PROBLEM STATEMENT:
In the following listing, find the lines containing "pose" and report them.

*** Block opens ***

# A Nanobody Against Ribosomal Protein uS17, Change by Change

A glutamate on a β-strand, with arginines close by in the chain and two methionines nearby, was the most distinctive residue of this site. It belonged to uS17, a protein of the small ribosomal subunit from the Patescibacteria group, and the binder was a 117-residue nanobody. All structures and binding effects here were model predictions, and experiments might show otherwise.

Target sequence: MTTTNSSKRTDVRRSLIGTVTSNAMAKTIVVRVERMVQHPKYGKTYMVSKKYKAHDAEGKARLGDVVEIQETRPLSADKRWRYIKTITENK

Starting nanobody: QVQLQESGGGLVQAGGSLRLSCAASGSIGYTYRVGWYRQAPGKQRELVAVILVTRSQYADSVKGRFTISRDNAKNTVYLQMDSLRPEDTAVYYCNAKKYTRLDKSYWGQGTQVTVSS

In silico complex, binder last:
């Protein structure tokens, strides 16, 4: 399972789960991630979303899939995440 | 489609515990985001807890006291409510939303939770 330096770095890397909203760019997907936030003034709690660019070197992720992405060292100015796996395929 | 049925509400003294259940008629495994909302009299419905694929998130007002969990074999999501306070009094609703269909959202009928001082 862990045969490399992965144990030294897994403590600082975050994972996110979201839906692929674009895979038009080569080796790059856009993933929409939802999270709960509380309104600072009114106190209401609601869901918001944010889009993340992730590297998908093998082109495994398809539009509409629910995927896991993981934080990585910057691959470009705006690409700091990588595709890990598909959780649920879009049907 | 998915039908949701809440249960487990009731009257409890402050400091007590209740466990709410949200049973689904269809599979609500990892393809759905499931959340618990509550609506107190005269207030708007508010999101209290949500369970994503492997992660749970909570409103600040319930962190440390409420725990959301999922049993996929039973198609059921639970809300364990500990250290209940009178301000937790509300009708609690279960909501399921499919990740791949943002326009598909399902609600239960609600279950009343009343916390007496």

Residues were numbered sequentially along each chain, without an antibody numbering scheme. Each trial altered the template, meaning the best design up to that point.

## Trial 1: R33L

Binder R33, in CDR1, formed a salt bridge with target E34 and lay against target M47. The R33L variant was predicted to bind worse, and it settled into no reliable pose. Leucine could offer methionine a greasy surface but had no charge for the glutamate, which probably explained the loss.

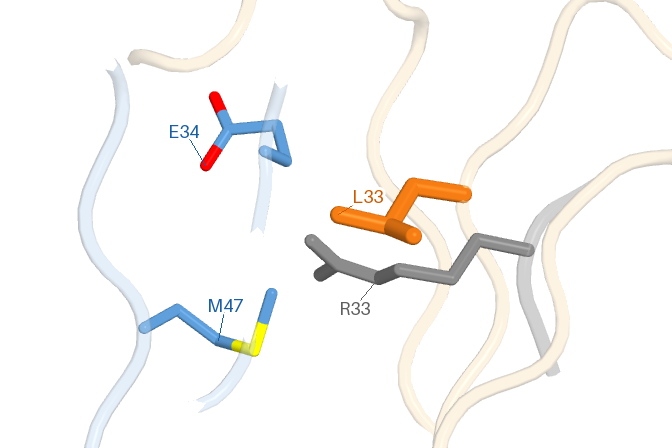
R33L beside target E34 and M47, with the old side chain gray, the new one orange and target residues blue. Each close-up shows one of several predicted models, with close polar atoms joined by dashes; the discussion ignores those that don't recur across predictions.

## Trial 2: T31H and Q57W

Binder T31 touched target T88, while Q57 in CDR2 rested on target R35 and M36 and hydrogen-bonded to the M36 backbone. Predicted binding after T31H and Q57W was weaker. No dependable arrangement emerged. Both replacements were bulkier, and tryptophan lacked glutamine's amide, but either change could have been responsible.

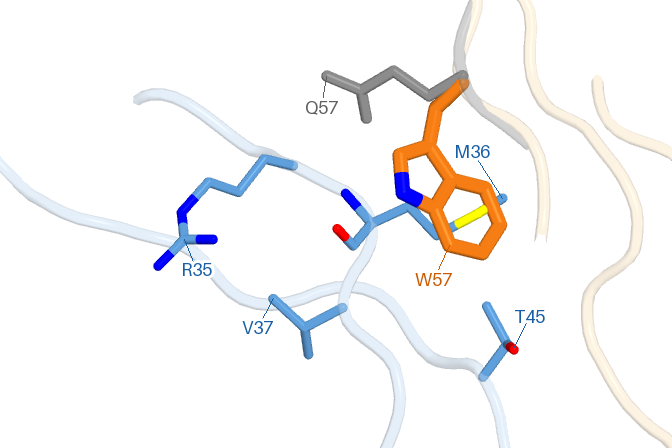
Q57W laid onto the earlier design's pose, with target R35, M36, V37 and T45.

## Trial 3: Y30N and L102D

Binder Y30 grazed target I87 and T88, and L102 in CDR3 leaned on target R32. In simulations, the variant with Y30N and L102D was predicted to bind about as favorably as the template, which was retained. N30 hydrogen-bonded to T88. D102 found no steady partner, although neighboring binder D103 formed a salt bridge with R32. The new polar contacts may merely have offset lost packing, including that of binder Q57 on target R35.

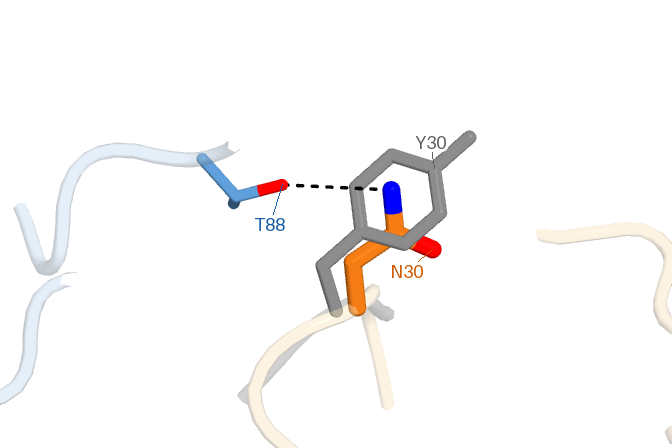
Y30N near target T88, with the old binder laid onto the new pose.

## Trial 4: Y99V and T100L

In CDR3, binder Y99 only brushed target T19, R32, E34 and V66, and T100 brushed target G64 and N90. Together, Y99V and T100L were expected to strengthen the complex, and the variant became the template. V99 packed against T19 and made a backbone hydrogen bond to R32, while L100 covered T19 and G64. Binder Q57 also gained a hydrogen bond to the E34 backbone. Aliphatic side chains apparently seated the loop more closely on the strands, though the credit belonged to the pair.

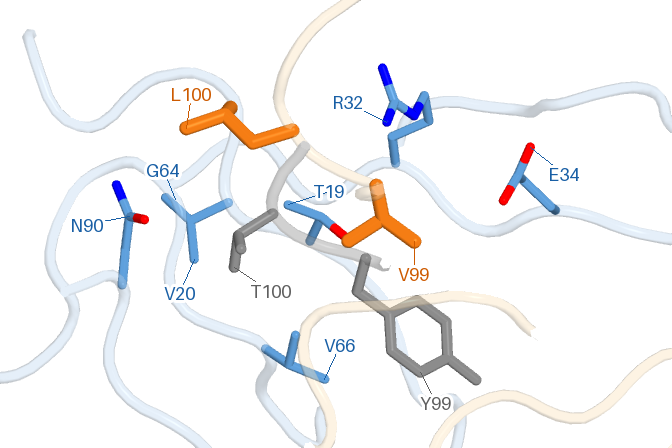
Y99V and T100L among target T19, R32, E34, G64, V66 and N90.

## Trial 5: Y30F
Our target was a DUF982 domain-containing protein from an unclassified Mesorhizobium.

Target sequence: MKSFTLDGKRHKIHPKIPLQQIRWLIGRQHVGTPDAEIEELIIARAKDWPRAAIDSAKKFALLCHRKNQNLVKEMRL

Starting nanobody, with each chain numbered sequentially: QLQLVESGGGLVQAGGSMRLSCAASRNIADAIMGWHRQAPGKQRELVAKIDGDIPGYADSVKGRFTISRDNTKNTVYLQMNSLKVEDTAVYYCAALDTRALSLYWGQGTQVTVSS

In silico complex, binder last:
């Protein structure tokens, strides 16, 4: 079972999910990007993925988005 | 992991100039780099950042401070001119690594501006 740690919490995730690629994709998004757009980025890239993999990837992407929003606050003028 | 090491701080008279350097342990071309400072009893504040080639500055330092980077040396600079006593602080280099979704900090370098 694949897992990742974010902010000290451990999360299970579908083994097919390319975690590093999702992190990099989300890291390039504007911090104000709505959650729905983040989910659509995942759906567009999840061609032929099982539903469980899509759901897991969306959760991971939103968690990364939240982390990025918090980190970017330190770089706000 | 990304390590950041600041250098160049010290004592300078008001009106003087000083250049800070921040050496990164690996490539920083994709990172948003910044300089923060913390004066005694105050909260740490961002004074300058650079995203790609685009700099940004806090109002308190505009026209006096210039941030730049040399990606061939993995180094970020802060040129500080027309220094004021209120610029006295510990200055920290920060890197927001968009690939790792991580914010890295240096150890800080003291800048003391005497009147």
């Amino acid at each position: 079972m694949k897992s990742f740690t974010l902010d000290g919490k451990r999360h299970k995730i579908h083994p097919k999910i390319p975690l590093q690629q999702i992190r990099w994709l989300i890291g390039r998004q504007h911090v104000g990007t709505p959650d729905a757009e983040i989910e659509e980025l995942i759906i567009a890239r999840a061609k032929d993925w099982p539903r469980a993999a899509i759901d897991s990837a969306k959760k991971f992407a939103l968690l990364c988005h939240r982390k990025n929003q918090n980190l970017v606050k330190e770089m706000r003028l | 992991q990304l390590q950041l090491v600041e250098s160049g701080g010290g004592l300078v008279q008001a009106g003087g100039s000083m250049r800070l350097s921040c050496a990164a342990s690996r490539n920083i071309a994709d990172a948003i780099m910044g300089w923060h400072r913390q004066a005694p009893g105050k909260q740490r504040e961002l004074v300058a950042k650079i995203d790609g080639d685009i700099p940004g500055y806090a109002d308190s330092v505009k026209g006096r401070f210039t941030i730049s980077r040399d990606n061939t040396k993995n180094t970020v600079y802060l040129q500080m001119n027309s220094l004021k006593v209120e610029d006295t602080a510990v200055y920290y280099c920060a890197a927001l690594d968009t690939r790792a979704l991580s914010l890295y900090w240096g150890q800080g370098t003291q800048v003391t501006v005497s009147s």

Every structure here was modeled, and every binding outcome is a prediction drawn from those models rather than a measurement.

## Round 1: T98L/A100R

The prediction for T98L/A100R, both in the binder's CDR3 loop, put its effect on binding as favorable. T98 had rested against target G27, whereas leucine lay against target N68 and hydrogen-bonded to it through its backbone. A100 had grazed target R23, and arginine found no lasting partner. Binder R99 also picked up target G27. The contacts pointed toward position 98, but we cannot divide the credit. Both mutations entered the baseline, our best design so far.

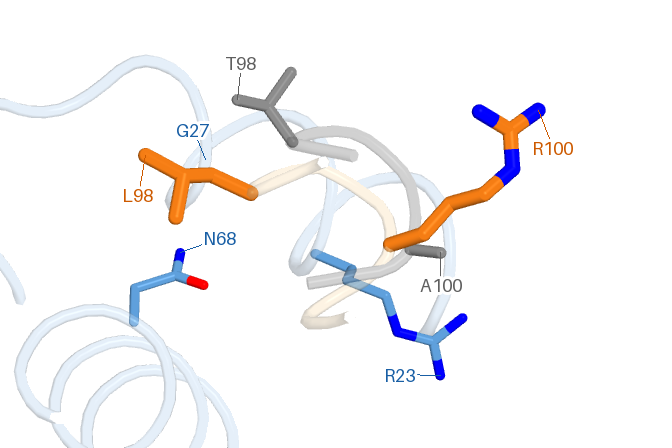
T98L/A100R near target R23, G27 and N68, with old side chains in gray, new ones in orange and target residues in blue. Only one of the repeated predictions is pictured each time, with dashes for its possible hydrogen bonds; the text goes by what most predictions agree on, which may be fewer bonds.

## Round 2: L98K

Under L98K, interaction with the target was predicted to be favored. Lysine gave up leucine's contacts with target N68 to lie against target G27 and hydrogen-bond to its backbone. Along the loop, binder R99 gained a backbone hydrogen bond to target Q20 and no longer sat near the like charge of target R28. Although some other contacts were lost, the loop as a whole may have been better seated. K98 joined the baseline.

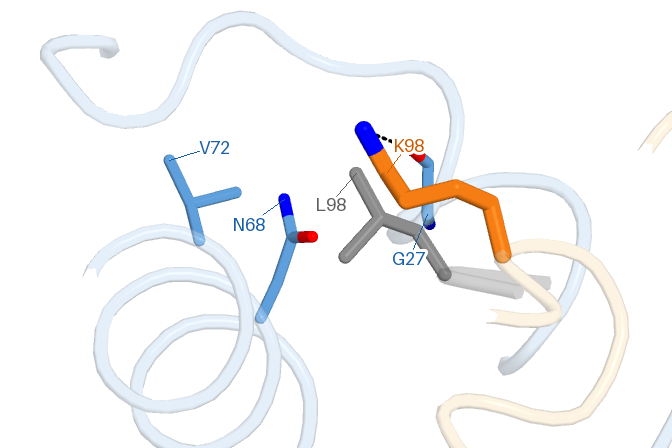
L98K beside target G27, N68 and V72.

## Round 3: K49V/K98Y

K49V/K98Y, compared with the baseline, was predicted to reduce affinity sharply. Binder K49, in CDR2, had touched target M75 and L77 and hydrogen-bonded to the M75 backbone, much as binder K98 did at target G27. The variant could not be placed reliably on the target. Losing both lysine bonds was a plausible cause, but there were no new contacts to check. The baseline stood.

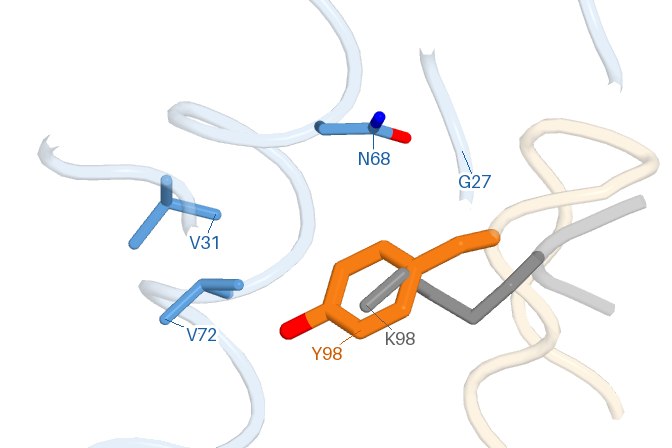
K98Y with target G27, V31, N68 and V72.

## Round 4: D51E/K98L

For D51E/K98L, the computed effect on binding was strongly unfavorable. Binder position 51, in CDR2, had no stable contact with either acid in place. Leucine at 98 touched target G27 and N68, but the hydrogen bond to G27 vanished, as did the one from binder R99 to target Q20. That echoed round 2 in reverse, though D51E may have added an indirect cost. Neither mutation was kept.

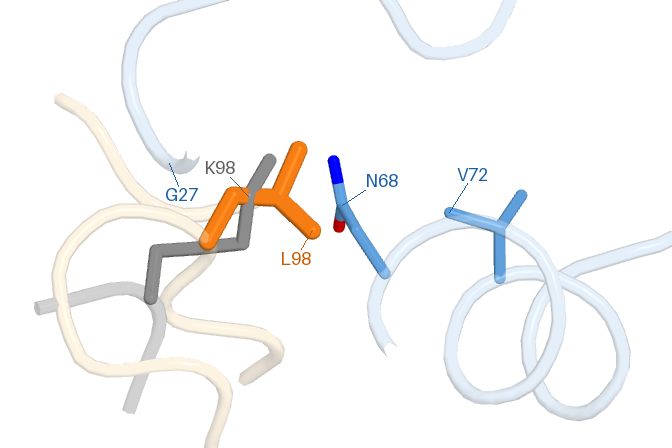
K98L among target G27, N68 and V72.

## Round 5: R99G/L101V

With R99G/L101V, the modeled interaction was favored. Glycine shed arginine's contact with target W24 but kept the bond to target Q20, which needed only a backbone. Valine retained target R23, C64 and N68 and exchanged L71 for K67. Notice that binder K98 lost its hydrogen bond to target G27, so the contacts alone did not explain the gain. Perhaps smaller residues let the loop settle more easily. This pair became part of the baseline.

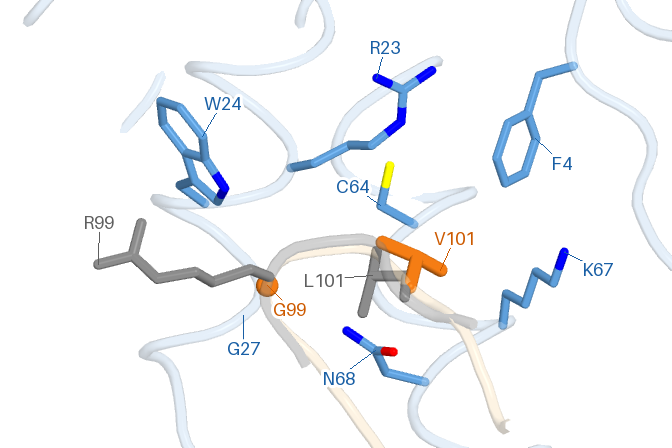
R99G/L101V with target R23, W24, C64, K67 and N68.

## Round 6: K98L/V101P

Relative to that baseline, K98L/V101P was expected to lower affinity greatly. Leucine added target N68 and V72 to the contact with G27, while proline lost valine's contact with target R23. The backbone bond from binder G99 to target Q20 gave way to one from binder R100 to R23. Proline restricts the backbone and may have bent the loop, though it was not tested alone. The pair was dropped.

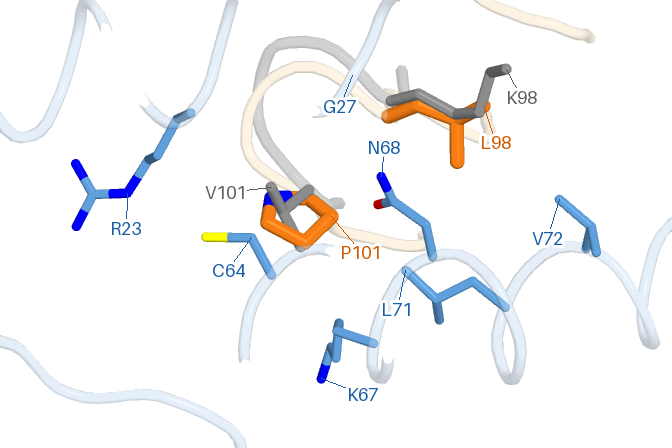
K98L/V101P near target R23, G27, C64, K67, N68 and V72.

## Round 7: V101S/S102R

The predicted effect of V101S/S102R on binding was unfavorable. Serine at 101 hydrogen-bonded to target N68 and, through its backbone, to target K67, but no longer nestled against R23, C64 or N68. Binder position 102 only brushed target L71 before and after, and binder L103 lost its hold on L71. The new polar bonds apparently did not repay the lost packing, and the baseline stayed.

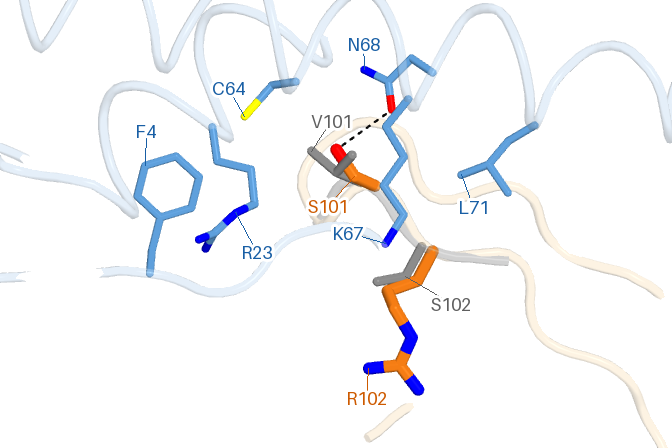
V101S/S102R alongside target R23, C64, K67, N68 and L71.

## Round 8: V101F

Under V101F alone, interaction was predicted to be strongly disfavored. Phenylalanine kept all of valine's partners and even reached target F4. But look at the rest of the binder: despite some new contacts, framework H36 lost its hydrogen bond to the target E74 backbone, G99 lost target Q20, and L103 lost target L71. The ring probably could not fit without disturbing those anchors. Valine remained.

*** Block closes ***

REPLY TO THE EXERCISE:
Binder R33, in CDR1, formed a salt bridge with target E34 and lay against target M47. The R33L variant was predicted to bind worse, and it settled into no reliable pose. Leucine could offer methionine a greasy surface but had no charge for the glutamate, which probably explained the loss.
Q57W laid onto the earlier design's pose, with target R35, M36, V37 and T45.
Y30N near target T88, with the old binder laid onto the new pose.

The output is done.